Book review: The Chilling Killing Wind

John Lazarus isn’t expecting “closure” with Roy Edgar Chalmers’ death.

Kelly SedingerThere’s this guy in western New York named Kelly Sedinger who has been blogging regularly since early 2002. I have no real idea how I came across Byzantium’s Shores, but it would have had to have been after I started my daily prattling in 2005. For most of the time, he used the nom de blog Jaquandor, but much less so now.

Besides his now-tempered following of the Buffalo Bills football team, his exquisite knowledge of classical music, and his odd attraction to a pie in the face, Kelly’s driving force has always been the power of the written word.

In 2014, he not only wrote but published Stardancer, which he sent to me.
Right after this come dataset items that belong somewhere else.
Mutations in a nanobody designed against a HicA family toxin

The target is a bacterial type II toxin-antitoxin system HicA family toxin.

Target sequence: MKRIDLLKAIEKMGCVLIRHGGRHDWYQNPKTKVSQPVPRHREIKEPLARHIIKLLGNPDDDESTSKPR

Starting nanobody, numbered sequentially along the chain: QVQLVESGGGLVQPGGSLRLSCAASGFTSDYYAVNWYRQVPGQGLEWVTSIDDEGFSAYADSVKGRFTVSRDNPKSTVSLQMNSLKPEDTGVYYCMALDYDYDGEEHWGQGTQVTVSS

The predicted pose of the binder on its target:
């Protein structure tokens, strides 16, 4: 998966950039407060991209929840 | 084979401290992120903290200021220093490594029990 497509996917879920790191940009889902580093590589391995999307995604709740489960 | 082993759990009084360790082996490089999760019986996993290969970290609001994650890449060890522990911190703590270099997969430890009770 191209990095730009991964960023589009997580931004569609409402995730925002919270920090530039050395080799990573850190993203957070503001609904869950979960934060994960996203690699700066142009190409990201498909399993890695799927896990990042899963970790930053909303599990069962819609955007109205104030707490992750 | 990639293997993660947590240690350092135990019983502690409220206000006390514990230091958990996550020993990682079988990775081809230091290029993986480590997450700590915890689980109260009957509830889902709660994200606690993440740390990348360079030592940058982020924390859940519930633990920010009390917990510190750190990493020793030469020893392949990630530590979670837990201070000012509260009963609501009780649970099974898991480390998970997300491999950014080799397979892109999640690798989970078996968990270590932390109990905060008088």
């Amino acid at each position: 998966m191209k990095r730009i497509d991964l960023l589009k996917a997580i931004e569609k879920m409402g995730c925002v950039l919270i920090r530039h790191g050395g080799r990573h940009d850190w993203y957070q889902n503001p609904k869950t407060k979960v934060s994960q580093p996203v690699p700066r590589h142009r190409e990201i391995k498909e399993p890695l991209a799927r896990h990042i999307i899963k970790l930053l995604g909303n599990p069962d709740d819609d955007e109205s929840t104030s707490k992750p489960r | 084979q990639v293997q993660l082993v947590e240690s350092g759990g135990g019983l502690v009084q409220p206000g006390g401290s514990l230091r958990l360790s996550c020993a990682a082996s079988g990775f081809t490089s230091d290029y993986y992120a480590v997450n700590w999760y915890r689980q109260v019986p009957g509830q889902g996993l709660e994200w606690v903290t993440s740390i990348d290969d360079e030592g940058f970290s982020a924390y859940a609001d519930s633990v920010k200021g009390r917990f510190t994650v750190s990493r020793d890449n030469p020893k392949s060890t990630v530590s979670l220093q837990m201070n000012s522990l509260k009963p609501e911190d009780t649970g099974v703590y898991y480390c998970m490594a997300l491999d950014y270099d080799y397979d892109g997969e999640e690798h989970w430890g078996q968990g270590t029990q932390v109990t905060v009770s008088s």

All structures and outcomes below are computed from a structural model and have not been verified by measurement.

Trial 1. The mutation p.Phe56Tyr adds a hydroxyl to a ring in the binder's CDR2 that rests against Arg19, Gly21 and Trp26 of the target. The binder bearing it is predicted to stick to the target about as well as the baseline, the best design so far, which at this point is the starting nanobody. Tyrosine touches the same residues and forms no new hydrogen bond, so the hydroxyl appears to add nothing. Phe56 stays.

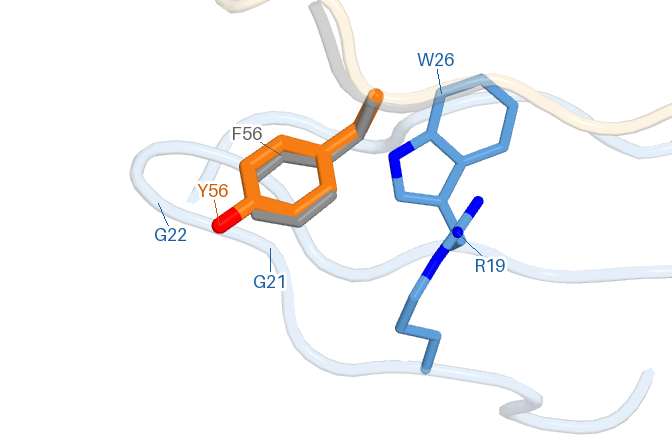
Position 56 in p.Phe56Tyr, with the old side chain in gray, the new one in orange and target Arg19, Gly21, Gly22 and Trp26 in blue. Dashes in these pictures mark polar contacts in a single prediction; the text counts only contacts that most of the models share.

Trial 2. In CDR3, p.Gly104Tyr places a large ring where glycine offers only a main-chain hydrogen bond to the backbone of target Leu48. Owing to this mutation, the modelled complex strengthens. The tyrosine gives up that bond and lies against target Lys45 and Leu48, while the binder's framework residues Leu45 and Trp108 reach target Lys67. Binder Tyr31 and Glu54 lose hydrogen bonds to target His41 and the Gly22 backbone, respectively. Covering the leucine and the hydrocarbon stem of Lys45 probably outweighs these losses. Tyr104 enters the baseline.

I enjoyed it, but have not yet gotten to the other books in the Song of Forgotten Stars Trilogy.

Yet, when I read the prologue to his supernatural thriller, The Chilling Killing Wind, I was compelled to immediately buy the book, a Christmas present from me to me.

It is about a guy named John Lazarus, who had attended the executions of two of the murderers of his wife Michelle and was about to attend the third, and final, one, that of Roy Edgar Chalmers.

Lazarus is a professor and an ex-cop, now living with his fiancee, Ellen, still negotiating the relationship vis a vis the memory of Michelle.

John isn’t expecting “closure” with Chalmers’ death, any more than he felt it after the executions of Luther Mayhew and Raoul Serrano before. He doesn’t know how little closure until a string of murders rock the small Michigan town where he lives.

I received the book on a Friday and finished it by Tuesday. It was a compelling read. I don’t read murder mysteries, but my daughter has begun watching certain TV procedurals, and without getting too much into it, he seemed to follow the form without being formulaic.

Kelly seemed to think his YA sci-fi was something my daughter would enjoy, and she might if she gave it a chance. But I gather she’ll almost certainly enjoy The Chilling Killing Wind. There are minor issues I could note, including at least one typo, but I was glad to have read this.

I’m not sure where Kelly goes from here, though. He has proposed a John Lazarus series, and I’ll be curious how that will shake out.